My sister finished expressing her thought and reached to take another bite of her meal. I was almost finished myself, but her statement had stopped me dead in my tracks. I felt tears starting to well up in my eyes.

I was born and raised in the United States of my amazing Mom & Dad. In only their early twenties, they left their small villages in Gujarat to build a better life for themselves halfway across the world. Though they didn’t have much tangibly, undoubtedly, they carried with them a strong sense of duty. “What you’re supposed to do” was a concept that came as second nature to them. 

But where does “what you’re supposed to do” come from? What is it born out of? What value does it have? I think the answers to those questions are largely contextual. “The Desi Condition” of first-generation immigrants could be described as one in which getting out of poverty and creating a sense of stability were most important. Low-risk, high reward—just work hard and keep your head down. Medicine, science, engineering, law, business. Graduate, get married, buy a house, have kids. Valuable? Absolutely. Without a doubt.
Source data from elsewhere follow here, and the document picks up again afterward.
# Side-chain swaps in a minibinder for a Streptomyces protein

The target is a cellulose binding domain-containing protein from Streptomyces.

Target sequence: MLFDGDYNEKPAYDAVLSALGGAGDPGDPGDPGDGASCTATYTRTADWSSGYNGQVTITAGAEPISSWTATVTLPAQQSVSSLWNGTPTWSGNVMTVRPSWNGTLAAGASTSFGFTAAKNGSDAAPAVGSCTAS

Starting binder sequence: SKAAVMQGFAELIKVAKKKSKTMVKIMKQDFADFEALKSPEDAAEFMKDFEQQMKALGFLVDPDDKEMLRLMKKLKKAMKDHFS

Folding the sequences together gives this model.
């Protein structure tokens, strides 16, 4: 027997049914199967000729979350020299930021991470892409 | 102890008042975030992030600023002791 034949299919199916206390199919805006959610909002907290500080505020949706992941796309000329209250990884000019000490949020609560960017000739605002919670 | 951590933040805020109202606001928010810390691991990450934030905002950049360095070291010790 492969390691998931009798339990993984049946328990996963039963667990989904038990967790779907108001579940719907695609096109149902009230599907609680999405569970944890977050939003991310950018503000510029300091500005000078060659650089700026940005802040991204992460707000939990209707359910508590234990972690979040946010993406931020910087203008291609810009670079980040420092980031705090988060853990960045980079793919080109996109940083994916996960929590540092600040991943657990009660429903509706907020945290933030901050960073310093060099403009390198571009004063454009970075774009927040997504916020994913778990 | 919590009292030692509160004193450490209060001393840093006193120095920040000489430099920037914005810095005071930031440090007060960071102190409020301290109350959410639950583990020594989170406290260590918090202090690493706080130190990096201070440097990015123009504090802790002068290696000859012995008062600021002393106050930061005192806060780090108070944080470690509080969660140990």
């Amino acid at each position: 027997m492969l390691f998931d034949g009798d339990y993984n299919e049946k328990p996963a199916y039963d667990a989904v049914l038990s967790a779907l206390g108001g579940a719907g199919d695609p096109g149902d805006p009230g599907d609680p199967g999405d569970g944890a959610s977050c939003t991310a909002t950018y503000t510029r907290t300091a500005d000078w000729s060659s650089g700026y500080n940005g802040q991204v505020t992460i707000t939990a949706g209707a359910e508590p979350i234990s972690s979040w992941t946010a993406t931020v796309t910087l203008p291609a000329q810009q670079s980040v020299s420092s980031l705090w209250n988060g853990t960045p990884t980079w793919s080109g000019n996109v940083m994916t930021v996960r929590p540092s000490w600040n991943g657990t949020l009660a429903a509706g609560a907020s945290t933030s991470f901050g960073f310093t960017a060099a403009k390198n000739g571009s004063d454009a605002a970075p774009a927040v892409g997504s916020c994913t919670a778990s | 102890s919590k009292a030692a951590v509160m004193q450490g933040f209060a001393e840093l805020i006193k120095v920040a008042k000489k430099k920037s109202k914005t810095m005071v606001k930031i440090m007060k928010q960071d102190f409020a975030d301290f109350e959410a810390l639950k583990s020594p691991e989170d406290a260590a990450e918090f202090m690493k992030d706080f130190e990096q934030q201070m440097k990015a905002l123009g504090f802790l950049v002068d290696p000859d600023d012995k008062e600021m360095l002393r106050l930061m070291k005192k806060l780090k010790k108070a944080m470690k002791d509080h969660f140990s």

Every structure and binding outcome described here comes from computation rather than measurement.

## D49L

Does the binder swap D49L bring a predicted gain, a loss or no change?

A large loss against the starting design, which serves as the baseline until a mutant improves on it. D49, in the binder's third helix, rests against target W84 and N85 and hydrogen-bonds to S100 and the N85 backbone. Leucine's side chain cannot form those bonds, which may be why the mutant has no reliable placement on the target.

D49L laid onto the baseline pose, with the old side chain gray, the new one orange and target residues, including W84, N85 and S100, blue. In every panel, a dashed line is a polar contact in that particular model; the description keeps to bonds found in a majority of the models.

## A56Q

“The Desi Condition” of second-generation immigrants, however, I would argue is one that is significantly less linear, and more disruptive of the status quo. I believe that our parents’ generation gave us a gift— the gift of choice. Finding a career that combines what you love, what you’re good at, what you can be paid for, and what the world needs is no longer a fantasy. It’s just scary. Because it’s hard to find, and we don’t know if it will work out. Risky? Absolutely. But compared to the risk our parents would have faced had they tried to chase the same? Significantly less.

I turn 24 this week. The next year will see my three-year anniversary of working as a full-time engineer. It will also see my two-year anniversary of studying music via Berklee. I’ve broken the path. Do I know where it leads? Absolutely not. Do I feel “on-purpose”? More than I ever have before.

“Oh my gosh you didn’t know!? Dad wanted to be a musician.”

Bio:

Ravi Lad is petroleum engineer by day, and a Berklee Online student and musician by night. Incorporating a diverse range of alternative, orchestral, and “neo-desi” influences in his music, Ravi hopes to prove to himself, his parents, and the world that disrupting the status quo is something worth being ‘proud’ of.